Hi Verginius Rufus. Regarding
Obamacare Democratcare, given the remote possibility that you have not already seen the following excerpts from Supreme Court case opinions, you might find them interesting. Regardless what activist justices and the corrupt media, including Obama guard dog Faux News, wanted everybody to think about the constitutionality of Democratcare, these justices probably don't want anybody to know that the Court had already clarified the following. The Court had clarified, on several occasions, that the states have never delegated to the feds, expressly via the Constitution, the specific power to regulate, tax and spend for intrastate healhcare purposes.

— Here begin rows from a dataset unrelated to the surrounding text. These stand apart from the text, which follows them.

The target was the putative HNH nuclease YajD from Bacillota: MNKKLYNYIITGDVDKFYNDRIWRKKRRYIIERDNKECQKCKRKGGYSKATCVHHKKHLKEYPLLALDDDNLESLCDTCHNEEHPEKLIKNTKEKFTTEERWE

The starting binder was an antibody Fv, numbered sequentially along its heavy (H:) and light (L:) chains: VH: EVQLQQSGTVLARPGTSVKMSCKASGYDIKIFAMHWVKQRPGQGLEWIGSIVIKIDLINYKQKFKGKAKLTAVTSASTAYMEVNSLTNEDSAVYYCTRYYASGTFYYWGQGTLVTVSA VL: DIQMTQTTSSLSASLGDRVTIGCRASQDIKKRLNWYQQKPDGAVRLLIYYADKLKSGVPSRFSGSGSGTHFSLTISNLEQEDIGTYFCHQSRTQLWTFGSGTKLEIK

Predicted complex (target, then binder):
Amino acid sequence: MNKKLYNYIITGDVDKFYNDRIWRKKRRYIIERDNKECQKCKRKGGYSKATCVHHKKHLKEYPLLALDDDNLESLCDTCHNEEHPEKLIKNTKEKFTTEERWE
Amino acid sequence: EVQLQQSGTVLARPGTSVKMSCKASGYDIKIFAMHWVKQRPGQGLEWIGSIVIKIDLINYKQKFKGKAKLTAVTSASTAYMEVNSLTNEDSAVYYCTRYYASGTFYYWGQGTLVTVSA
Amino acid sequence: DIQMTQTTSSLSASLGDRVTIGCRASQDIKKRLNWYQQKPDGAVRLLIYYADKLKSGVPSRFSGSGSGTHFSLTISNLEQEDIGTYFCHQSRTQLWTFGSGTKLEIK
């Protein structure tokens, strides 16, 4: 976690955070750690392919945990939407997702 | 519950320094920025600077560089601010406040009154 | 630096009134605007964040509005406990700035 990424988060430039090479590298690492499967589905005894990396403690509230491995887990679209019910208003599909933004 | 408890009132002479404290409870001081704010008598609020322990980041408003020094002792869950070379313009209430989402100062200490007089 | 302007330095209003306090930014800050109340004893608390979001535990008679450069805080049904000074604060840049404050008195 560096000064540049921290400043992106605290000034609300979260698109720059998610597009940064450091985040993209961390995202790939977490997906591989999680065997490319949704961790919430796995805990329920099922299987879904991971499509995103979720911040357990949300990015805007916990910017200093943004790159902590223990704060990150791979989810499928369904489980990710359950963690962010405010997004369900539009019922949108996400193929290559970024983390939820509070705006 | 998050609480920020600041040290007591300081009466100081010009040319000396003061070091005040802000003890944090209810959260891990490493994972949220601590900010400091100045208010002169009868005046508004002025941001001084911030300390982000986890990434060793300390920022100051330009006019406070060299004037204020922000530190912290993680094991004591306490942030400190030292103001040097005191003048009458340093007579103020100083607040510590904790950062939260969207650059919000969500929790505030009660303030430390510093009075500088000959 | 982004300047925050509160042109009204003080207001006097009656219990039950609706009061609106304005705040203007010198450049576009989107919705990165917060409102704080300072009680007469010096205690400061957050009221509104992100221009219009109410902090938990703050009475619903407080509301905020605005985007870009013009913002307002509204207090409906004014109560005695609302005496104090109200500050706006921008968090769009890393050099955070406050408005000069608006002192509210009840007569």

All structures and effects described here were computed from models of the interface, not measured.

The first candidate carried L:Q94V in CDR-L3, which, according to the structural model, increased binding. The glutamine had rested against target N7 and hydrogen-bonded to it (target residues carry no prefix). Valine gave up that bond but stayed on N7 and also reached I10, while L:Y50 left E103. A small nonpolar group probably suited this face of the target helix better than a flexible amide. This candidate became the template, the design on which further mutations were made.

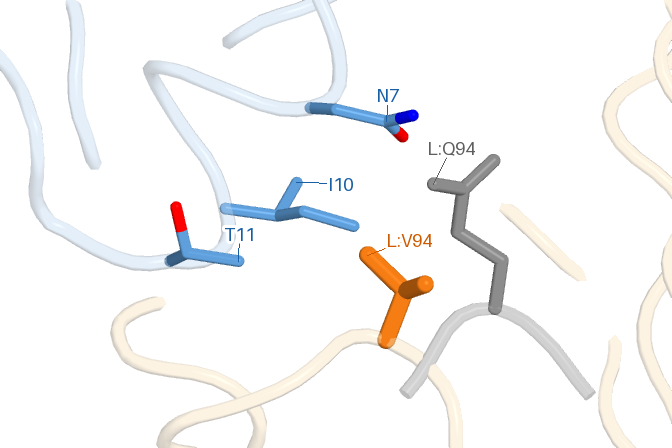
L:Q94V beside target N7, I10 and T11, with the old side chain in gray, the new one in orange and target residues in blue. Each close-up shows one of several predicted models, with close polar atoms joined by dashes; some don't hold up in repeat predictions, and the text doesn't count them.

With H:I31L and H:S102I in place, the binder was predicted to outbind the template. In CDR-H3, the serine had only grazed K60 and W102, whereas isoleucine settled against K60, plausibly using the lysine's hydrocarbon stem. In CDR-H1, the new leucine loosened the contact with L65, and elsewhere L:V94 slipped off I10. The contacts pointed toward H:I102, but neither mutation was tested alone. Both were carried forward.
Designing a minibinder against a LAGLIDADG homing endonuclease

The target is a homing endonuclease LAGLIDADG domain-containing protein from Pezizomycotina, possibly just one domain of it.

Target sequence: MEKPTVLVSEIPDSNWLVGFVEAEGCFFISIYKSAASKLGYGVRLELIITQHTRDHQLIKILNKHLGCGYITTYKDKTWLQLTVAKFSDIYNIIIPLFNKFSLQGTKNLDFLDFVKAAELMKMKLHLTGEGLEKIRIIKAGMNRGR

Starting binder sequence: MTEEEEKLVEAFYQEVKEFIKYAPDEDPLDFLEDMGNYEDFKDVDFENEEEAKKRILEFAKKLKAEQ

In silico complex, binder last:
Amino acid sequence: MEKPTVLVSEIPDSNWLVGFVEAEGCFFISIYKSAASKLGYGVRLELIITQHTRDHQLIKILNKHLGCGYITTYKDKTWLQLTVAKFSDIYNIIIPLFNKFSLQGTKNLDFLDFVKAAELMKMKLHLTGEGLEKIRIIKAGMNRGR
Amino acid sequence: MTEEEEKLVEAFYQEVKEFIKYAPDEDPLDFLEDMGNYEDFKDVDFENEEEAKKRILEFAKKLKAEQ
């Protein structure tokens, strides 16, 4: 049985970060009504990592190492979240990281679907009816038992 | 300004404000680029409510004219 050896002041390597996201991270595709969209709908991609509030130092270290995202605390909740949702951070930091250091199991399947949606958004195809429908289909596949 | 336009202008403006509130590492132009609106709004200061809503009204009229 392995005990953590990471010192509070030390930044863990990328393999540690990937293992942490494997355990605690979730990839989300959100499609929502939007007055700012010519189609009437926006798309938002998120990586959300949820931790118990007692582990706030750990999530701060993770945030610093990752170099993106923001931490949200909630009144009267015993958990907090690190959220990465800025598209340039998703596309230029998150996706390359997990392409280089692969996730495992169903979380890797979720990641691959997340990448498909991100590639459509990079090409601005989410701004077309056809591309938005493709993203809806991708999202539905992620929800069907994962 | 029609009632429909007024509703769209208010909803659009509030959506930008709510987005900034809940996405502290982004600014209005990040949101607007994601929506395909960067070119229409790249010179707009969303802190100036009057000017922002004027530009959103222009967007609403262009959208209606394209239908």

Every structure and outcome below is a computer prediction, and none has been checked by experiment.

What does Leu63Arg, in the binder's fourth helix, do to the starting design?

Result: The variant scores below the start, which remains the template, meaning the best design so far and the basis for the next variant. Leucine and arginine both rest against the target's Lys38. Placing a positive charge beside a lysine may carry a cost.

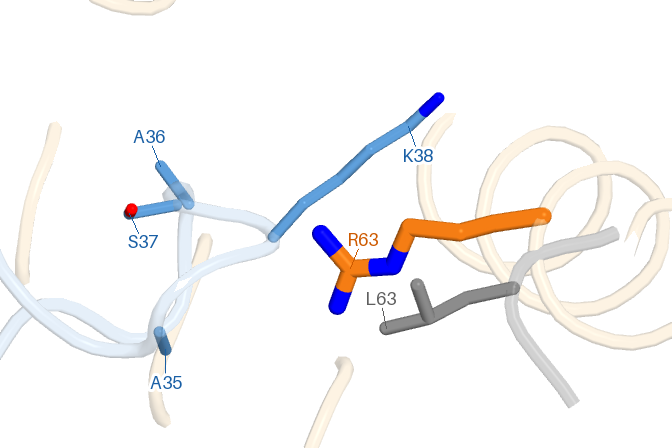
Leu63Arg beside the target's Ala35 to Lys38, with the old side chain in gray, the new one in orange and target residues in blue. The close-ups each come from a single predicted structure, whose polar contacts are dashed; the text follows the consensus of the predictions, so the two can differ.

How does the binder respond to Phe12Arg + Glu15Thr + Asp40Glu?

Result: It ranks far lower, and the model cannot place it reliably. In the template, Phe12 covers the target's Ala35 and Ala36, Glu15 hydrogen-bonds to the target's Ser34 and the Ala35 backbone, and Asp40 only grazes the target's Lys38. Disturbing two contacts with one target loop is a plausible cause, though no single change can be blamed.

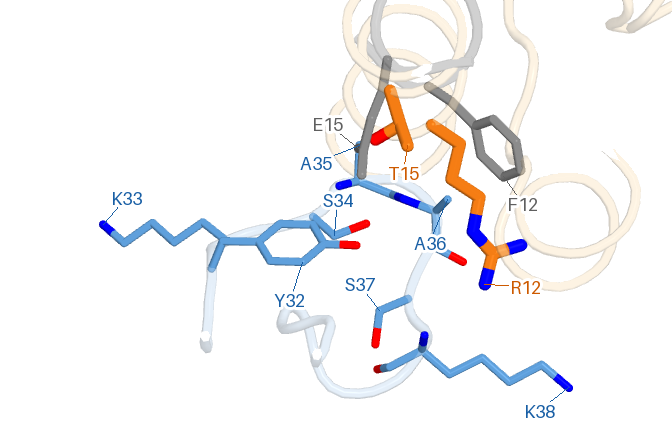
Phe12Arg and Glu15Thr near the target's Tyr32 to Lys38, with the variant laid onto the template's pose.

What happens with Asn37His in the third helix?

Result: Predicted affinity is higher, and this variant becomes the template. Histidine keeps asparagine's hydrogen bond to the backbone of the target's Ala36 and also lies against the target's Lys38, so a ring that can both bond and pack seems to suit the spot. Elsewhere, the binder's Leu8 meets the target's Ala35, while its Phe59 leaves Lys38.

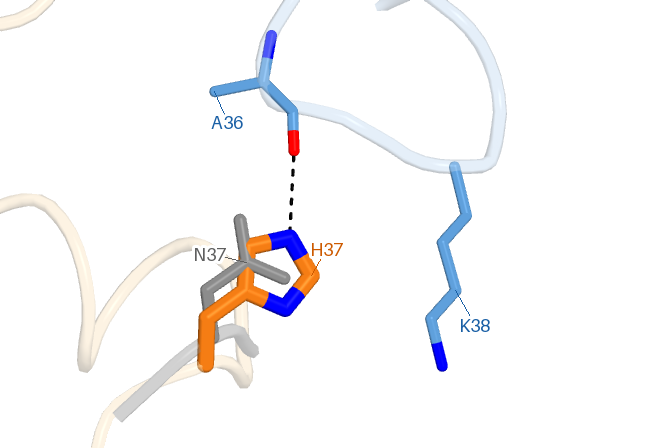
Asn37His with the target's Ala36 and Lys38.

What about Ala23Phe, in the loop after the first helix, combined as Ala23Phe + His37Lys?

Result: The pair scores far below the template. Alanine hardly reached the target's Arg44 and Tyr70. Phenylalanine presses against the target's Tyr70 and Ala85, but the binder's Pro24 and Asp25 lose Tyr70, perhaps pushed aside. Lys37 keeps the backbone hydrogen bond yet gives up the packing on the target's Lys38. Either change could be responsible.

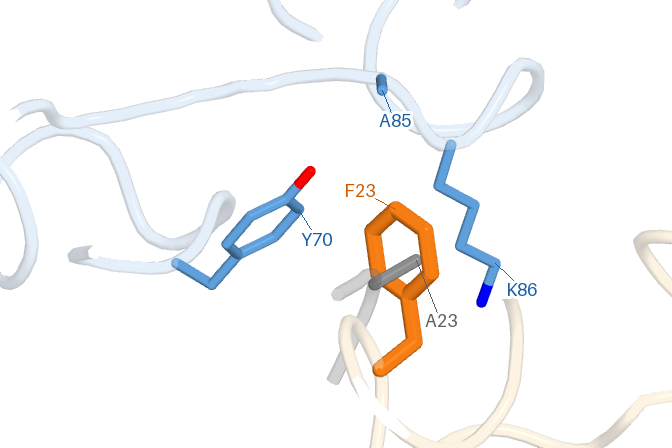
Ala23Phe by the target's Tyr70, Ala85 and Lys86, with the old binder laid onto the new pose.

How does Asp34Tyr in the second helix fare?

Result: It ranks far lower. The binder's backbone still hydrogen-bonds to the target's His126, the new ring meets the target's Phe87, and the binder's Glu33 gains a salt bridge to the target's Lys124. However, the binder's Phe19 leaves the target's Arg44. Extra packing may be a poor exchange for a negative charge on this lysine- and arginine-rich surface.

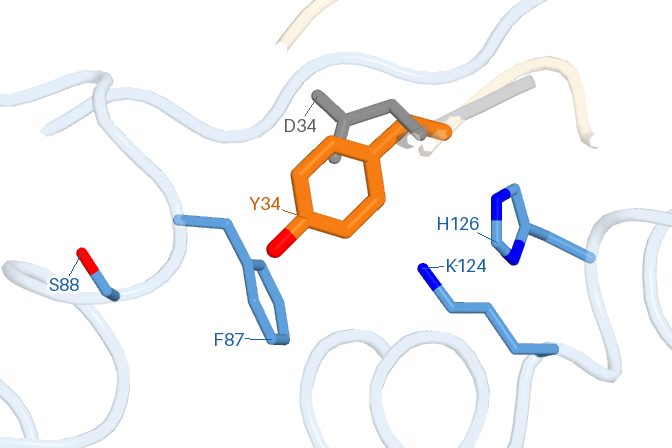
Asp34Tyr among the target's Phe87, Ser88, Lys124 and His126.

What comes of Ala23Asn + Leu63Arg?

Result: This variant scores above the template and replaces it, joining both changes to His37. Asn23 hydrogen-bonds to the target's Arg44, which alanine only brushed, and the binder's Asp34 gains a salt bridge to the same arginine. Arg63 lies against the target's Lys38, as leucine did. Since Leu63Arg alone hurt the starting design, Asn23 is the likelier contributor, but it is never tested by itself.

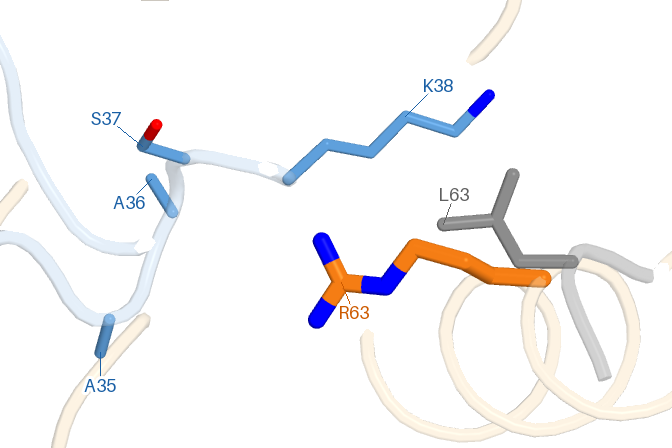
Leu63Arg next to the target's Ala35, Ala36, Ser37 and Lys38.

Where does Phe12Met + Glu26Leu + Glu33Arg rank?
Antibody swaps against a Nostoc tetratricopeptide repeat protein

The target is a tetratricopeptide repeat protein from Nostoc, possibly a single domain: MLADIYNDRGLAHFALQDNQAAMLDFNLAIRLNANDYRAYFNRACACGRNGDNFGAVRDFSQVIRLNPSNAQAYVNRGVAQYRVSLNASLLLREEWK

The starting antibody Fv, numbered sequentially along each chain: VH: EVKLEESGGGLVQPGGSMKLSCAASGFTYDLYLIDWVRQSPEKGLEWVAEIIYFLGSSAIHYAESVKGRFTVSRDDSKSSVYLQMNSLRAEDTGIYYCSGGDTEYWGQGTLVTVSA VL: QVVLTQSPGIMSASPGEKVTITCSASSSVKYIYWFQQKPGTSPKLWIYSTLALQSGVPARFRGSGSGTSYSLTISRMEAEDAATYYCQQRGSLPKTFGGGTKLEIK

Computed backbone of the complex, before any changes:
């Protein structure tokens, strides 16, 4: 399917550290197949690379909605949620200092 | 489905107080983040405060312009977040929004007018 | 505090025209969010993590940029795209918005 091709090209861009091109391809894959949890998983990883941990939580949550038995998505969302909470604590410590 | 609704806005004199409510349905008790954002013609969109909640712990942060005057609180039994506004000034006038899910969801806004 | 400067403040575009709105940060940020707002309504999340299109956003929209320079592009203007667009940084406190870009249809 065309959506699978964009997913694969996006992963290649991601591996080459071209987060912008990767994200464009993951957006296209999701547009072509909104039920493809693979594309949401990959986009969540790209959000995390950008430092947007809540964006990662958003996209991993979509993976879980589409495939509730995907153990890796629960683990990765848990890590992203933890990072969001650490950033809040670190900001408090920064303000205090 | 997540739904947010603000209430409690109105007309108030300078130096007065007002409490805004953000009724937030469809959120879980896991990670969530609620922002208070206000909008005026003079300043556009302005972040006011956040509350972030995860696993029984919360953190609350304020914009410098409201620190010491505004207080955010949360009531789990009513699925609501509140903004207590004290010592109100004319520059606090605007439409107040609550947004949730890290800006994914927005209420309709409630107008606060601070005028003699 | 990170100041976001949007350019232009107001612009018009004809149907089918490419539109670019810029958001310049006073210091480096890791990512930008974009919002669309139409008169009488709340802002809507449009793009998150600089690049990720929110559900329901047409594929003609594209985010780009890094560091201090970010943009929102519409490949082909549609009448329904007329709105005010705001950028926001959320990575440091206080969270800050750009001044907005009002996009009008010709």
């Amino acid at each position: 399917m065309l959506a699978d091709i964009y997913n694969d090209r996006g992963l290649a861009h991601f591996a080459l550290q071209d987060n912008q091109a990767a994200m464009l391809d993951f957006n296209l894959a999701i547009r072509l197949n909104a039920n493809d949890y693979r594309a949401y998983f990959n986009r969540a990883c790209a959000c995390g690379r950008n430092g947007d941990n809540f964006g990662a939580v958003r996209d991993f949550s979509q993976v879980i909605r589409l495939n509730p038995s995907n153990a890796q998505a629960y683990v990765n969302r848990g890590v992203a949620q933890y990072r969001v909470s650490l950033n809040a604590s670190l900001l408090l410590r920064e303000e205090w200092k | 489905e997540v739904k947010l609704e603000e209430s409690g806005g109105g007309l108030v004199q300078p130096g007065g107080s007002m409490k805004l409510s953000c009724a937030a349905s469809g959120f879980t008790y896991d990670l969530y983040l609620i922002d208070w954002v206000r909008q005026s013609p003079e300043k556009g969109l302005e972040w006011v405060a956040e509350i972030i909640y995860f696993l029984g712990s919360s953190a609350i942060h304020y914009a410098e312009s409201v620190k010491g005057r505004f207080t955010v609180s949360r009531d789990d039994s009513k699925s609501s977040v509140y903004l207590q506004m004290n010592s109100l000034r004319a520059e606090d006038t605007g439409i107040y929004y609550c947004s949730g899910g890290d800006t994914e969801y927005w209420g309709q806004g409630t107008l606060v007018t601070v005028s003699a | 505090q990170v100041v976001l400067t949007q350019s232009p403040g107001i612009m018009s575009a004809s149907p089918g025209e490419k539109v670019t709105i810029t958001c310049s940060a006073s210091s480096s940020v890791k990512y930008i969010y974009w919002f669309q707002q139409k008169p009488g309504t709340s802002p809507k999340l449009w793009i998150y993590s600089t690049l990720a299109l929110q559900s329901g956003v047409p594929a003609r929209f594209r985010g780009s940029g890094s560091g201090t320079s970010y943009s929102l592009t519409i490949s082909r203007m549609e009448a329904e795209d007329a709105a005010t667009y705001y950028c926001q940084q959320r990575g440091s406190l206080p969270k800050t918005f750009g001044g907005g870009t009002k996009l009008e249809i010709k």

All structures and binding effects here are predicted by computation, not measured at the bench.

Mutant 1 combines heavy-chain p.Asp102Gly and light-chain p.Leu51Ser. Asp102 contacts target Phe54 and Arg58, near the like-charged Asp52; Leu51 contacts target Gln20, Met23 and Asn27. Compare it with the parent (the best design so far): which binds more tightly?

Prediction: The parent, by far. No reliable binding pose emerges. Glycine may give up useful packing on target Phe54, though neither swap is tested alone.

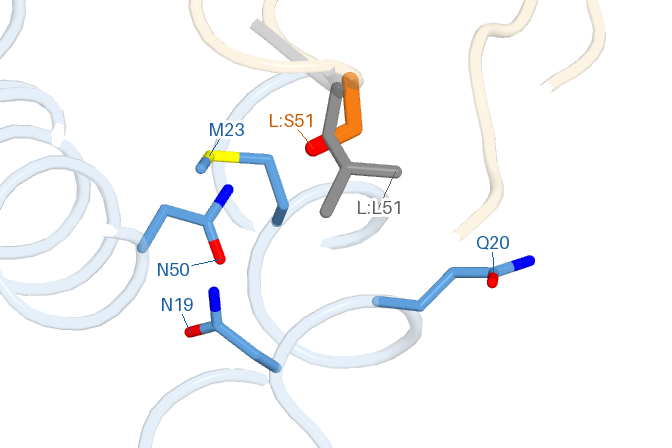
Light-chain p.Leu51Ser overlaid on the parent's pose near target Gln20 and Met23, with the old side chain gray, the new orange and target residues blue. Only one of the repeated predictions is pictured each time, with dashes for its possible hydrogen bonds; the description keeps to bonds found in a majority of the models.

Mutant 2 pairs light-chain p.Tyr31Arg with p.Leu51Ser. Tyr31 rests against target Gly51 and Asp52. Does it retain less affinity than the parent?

State inspection laws, health laws, and laws for regulating the internal commerce of a State, and those which respect turnpike roads, ferries, &c. are not within the power granted to Congress. [emphases added] Gibbons v. Ogden, 1824.
Congress is not empowered to tax for those purposes which are within the exclusive province of the States. Justice John Marshall, Gibbons v. Ogden, 1824.
Inspection laws, quarantine laws, health laws of every description [emphasis added], as well as laws for regulating the internal commerce of a state and those which respect turnpike roads, ferries, &c., are component parts of this mass. Justice Barbour, New York v. Miln, 1837.
Direct control of medical practice in the states is obviously [emphasis added] beyond the power of Congress. Linder v. United States, 1925.
And regardless that Democrats and RINOs will argue that since the Constitution doesn't say that Congress cannot establish a national healthcare program, it means that they can do it, please consider that the Supreme Court has also addressed that kind of foolish thinking.
From the accepted doctrine that the United States is a government of delegated powers, it follows that those not expressly granted, or reasonably to be implied from such as are conferred, are reserved to the states, or to the people. To forestall any suggestion to the contrary, the Tenth Amendment was adopted. The same proposition, otherwise stated, is that powers not granted are prohibited [emphasis added]. United States v. Butler, 1936.